Naturalmente l’unità dei cristiani in politica non produce come tale una politica cristiana o delle soluzioni cristiane ai problemi politici. L’accusa di integralismo che per tanti anni è stata rivolta a Cl nasce da una incomprensione o da un atteggiamento prevenuto. Cl non ha mai pensato e non ha mai detto che i cristiani hanno risposte e soluzioni politiche in quanto cristiani. Cl ha richiamato al fatto che l’unità dei cristiani vissuta anche nella politica mette in moto l’umano (che i cristiani hanno in comune con tutti gli esseri umani) in un modo tale che nascono iniziative, proposte, opere, battaglie che offrono risposte e che offrono senso alle questioni politiche. Il buon governo della Regione Lombardia nelle legislature in cui è stato presidente Roberto Formigoni (documentato nel libro Roberto Formigoni – Una storia popolare alle pagine 205-390), che non è oscurato da incidenti di percorso e dal successo di malevole congiure, è la dimostrazione storica e concreta di quanto appena detto.

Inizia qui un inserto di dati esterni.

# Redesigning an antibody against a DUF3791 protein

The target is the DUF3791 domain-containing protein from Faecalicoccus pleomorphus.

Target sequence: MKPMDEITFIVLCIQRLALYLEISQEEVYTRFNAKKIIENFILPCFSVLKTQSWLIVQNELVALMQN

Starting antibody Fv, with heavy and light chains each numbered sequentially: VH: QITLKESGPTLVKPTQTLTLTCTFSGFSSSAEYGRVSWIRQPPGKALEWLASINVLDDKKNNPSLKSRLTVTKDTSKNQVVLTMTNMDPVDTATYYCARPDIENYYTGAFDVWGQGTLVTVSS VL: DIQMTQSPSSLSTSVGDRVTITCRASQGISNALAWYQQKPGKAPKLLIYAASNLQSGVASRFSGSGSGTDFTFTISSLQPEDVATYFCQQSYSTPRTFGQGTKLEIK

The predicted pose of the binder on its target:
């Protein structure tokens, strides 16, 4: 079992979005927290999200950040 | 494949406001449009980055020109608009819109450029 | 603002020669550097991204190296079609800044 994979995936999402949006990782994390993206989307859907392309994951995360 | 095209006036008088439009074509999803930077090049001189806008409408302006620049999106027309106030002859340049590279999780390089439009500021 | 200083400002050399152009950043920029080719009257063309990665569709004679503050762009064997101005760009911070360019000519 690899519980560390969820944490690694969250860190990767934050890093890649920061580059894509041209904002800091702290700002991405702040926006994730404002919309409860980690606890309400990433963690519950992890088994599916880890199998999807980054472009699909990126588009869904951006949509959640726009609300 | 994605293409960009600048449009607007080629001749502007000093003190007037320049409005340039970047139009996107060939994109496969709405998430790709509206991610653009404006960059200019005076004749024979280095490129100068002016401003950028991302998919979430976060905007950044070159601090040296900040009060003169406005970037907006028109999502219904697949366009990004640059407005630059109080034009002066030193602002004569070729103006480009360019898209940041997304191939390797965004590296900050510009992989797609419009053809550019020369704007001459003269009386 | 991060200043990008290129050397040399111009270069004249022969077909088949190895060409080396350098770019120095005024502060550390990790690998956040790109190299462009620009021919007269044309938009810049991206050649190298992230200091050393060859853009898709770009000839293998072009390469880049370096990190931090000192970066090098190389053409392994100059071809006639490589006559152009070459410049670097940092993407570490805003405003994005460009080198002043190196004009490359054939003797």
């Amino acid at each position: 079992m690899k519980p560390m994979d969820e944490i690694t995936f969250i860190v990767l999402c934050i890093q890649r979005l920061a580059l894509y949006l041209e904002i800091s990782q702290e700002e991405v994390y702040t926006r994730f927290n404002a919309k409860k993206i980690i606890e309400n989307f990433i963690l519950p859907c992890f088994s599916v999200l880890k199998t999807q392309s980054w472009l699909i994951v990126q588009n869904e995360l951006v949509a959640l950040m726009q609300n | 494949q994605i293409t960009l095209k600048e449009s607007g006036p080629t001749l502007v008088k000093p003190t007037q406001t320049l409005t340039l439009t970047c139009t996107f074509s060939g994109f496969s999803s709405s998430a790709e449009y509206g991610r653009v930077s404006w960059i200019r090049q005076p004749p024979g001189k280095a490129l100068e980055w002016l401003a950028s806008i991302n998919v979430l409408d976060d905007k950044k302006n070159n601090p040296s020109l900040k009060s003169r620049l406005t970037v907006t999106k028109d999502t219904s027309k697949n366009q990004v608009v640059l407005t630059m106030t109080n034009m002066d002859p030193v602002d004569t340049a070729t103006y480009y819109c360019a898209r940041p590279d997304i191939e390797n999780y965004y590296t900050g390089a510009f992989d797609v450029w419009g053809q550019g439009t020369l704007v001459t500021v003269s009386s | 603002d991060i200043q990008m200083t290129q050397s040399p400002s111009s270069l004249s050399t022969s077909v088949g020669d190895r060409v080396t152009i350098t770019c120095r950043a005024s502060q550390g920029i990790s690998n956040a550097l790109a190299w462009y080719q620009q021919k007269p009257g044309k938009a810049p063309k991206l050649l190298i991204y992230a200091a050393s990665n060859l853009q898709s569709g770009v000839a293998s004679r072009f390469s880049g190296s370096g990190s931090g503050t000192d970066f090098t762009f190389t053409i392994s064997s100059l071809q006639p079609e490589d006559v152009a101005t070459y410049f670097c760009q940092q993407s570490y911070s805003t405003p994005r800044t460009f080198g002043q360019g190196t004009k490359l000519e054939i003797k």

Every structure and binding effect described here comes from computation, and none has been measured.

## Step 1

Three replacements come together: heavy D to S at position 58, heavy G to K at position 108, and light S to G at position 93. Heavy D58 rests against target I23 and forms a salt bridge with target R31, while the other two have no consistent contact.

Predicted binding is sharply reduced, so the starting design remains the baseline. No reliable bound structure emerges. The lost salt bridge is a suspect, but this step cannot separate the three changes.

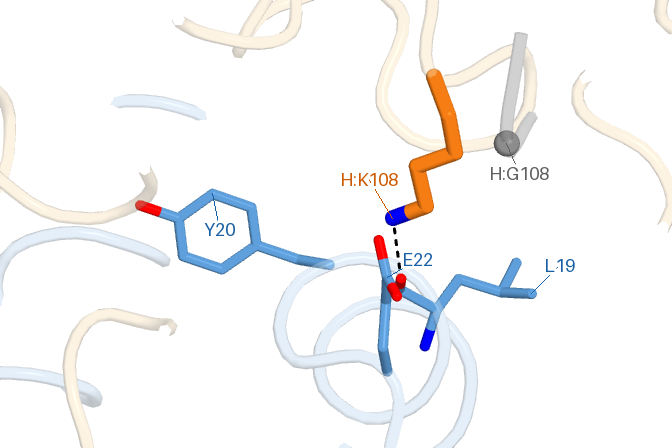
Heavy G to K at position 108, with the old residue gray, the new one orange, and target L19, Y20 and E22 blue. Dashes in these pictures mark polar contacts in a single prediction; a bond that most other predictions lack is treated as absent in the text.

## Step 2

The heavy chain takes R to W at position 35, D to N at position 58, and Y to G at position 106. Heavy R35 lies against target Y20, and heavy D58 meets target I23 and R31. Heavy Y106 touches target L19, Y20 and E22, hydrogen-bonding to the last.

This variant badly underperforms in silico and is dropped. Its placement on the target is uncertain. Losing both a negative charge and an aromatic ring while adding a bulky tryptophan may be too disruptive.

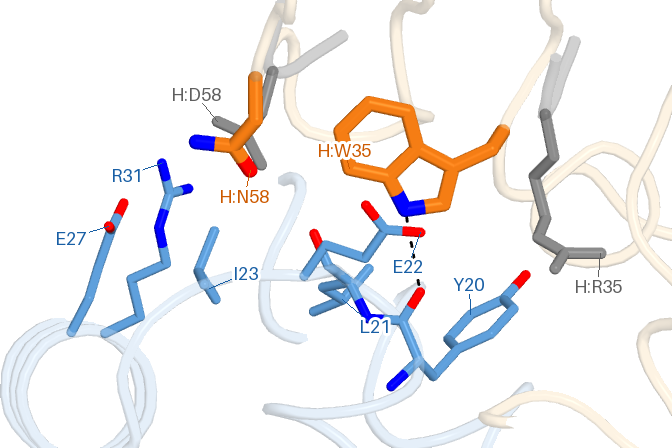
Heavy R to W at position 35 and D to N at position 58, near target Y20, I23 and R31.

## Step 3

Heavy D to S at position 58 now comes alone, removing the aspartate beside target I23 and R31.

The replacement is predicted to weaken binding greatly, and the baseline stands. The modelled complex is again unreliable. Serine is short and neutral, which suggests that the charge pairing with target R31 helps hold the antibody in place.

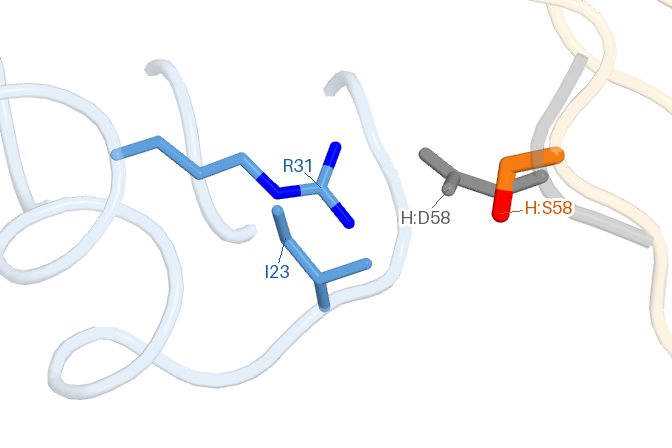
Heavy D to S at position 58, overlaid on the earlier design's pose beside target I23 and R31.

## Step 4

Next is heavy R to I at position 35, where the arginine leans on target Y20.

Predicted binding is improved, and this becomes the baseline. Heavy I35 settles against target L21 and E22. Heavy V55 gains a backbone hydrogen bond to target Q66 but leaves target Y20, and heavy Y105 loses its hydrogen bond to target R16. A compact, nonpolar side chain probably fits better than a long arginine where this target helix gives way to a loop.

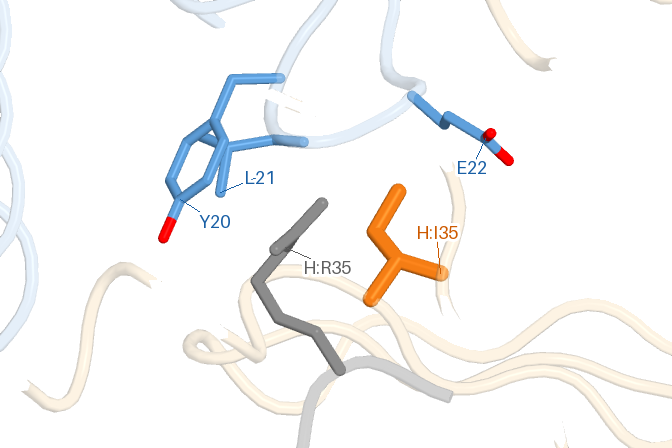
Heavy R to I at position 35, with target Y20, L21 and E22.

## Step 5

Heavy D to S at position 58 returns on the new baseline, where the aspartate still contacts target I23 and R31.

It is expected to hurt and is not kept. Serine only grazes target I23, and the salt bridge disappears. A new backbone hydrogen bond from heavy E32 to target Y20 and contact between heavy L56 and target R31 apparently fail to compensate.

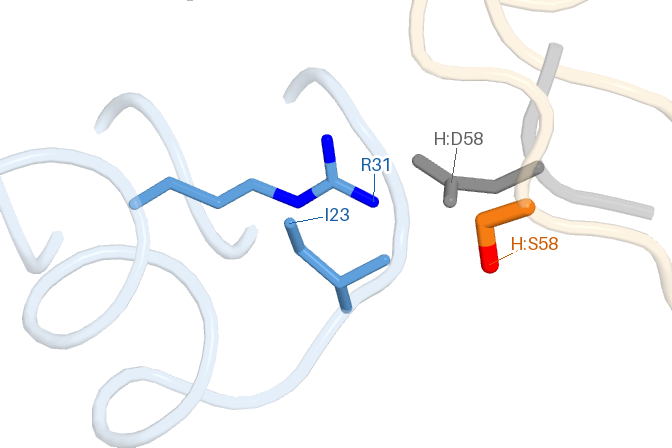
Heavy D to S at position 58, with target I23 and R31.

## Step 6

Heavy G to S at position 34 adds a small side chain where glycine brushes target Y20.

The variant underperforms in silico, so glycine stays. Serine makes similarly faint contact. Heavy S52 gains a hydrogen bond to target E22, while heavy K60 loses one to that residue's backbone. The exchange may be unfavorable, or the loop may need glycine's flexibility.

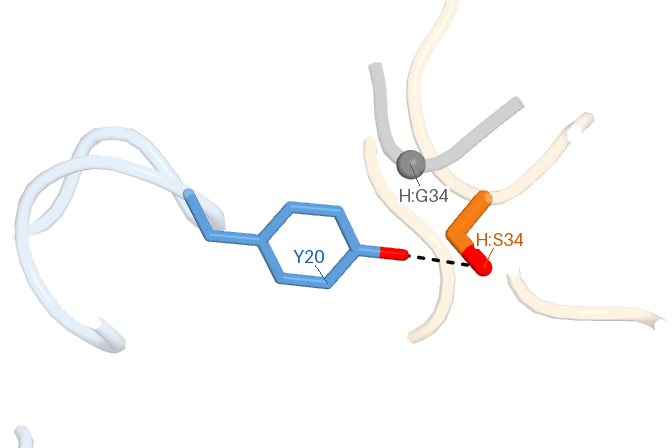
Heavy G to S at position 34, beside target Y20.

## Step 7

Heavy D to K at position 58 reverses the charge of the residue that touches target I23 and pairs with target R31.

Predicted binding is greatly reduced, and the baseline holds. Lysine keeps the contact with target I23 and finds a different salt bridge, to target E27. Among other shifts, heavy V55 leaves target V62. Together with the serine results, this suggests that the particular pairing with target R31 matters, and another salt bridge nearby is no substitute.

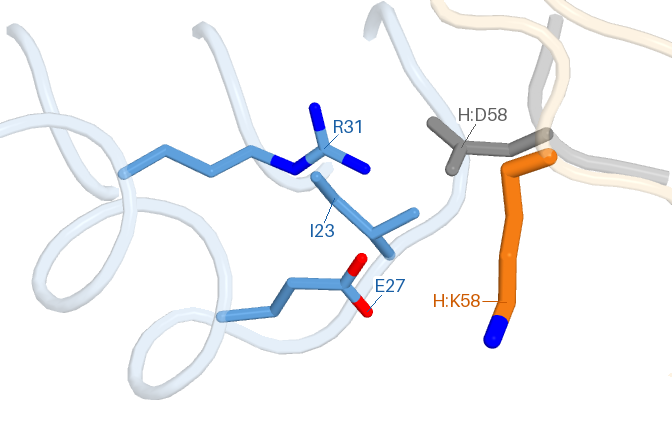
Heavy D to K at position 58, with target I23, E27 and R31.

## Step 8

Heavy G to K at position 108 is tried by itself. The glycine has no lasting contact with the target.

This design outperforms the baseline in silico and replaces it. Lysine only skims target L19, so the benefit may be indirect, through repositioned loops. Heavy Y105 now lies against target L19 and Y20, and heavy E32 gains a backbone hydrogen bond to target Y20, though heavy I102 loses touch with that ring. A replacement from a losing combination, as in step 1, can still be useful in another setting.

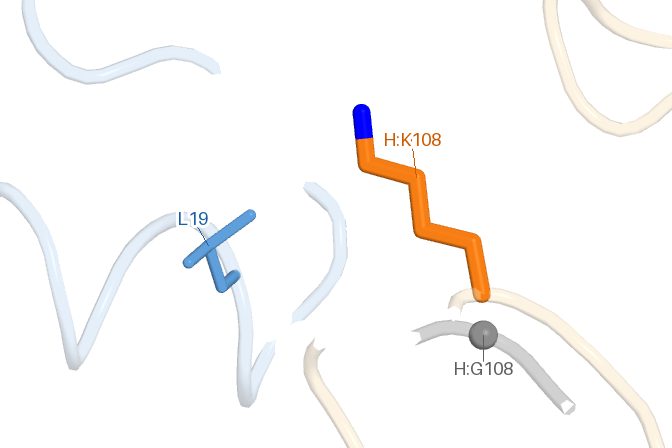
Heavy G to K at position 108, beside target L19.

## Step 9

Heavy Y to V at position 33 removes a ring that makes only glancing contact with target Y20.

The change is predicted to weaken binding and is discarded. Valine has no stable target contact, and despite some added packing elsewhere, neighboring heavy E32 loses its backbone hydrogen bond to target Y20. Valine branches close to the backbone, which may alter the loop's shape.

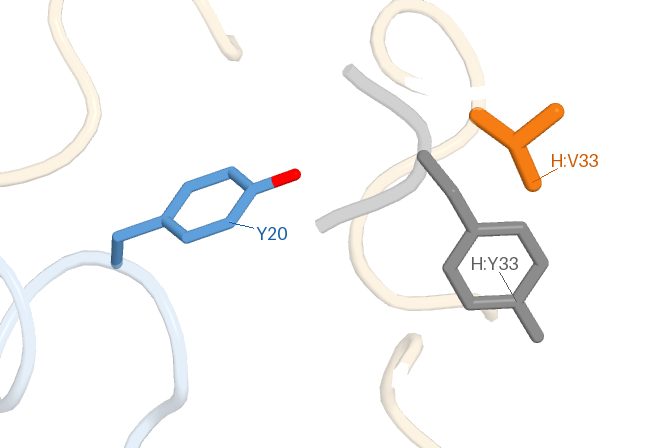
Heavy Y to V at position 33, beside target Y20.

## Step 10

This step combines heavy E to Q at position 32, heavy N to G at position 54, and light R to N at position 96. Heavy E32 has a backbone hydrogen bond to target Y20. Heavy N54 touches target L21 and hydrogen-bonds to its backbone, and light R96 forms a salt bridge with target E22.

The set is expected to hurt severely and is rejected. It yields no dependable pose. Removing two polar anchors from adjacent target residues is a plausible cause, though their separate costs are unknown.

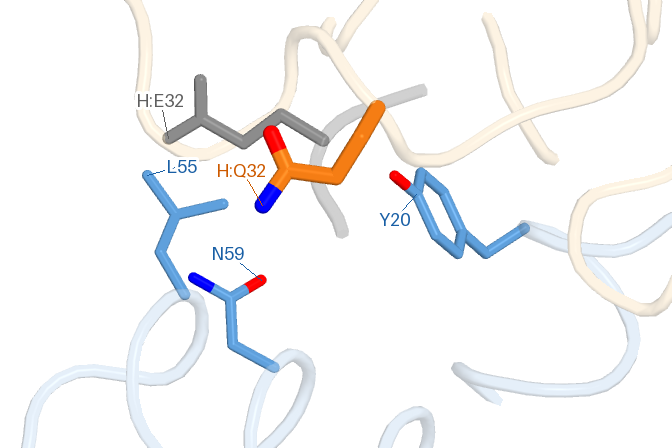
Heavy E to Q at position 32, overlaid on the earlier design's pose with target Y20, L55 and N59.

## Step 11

Se si vuole che la presenza cristiana in politica sia viva e incidente, bisogna tornare lì, bisogna tornare a quel tentativo di vivere anche nella politica l’unità che Dio dona in Cristo a coloro che incontrano Suo figlio. Nel frattempo voteremo il meno peggio ed eviteremo di votare gli psuedocattolici che dicono che per i figli conta l’amore e non il sesso dei genitori, dimostrando di essere carenti tanto nella fede che nell’esercizio della ragione. Ma dovremo essere consapevoli che a ben altro bisogna aspirare, che ben altra testimonianza i tempi richiedono. Come scriveva san John Henry Newman: «I membri della Chiesa non fanno altro che il proprio dovere quando si associano tra di loro, e quando tale coesione interna viene usata per combattere all’esterno lo spirito del male, nelle corti dei re o tra le varie moltitudini. E se essi non possono ottenere di più, possono, almeno, soffrire per la Verità e tenerne desto il ricordo, infliggendo agli uomini il compito di perseguitarli».